Dataset entries:
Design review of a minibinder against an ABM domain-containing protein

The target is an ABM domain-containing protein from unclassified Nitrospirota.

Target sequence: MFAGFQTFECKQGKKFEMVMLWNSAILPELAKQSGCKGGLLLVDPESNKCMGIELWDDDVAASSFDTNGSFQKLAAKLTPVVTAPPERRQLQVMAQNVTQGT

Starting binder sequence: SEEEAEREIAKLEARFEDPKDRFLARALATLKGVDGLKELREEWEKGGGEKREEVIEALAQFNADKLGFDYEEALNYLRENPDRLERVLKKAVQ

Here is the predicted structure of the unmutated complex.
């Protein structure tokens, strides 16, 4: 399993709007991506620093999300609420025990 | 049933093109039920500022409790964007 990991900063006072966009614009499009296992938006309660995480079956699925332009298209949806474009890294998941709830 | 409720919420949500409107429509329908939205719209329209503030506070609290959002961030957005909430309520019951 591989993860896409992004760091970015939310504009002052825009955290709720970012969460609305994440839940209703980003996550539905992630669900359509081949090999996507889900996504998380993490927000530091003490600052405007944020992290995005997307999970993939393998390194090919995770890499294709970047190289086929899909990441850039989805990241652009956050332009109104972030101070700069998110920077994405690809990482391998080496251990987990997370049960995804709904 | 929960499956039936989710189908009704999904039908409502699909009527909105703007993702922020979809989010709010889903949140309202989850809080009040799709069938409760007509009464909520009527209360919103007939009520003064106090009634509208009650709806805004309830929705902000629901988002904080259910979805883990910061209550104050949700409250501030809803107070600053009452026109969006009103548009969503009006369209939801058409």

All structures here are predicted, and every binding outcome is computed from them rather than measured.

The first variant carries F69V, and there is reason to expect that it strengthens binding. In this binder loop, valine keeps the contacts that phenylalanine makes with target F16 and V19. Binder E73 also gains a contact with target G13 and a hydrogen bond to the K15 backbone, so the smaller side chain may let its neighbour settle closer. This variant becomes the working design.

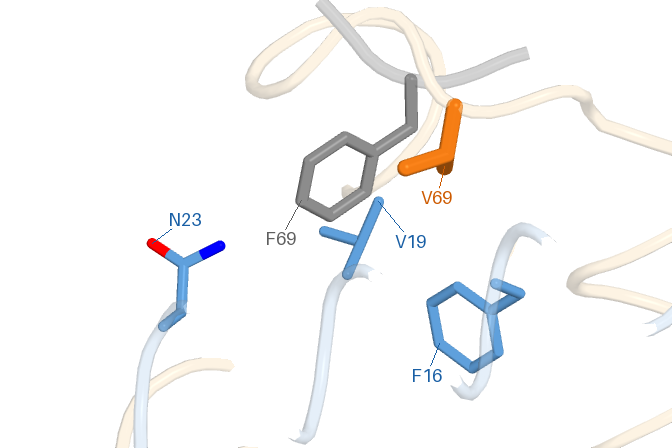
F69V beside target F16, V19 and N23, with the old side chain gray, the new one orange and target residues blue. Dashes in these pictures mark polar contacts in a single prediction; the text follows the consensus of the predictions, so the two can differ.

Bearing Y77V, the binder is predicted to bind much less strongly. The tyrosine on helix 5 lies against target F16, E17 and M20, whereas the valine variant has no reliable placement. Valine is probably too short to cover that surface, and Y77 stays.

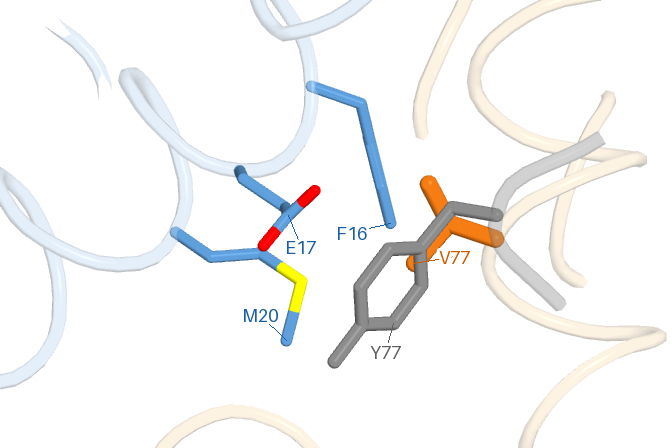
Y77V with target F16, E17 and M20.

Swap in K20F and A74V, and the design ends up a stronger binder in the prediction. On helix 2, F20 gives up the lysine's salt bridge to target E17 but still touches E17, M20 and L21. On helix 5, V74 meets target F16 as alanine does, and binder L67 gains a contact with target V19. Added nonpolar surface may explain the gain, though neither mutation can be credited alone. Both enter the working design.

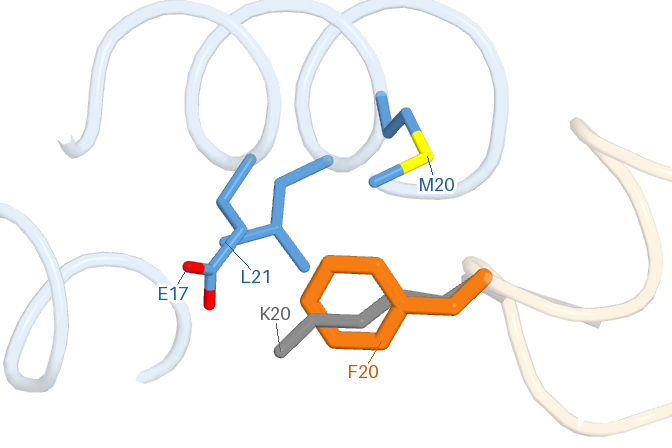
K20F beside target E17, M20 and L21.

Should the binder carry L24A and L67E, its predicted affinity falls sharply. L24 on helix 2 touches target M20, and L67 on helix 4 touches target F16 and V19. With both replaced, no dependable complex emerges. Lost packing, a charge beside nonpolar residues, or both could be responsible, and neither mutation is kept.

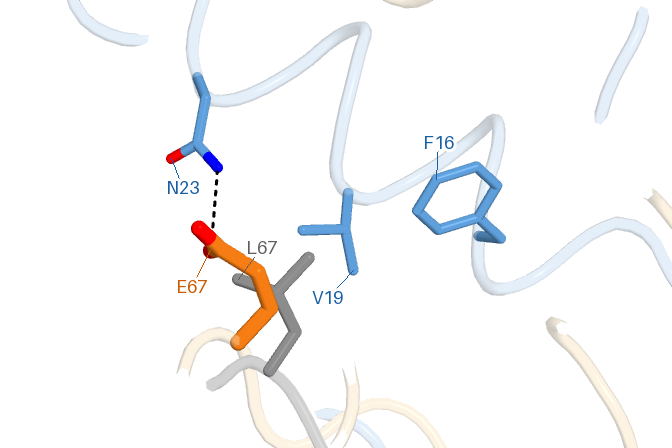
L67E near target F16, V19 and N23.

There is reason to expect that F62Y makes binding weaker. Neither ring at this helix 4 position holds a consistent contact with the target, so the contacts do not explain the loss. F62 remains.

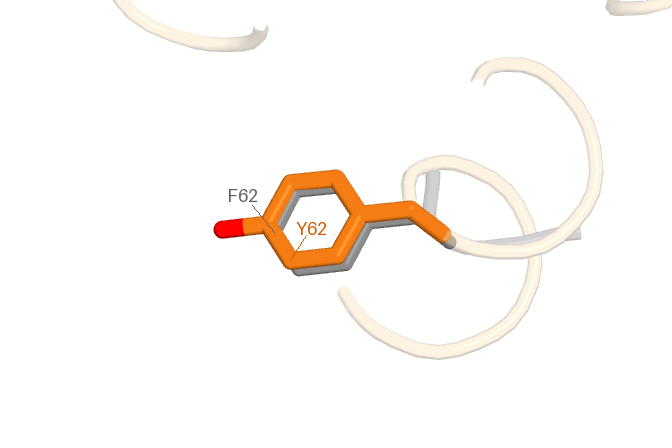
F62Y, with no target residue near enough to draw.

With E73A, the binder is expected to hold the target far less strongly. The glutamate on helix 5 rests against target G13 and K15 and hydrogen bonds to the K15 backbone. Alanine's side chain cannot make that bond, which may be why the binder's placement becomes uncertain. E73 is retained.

→ Goal of the exercise: Each line from the one that contains "The first variant" down to the one that contains "F69V beside target" is to be returned exactly as it stands above, both ends included, with pictures removed.

→ Output of the task:
The first variant carries F69V, and there is reason to expect that it strengthens binding. In this binder loop, valine keeps the contacts that phenylalanine makes with target F16 and V19. Binder E73 also gains a contact with target G13 and a hydrogen bond to the K15 backbone, so the smaller side chain may let its neighbour settle closer. This variant becomes the working design.

F69V beside target F16, V19 and N23, with the old side chain gray, the new one orange and target residues blue. Dashes in these pictures mark polar contacts in a single prediction; the text follows the consensus of the predictions, so the two can differ.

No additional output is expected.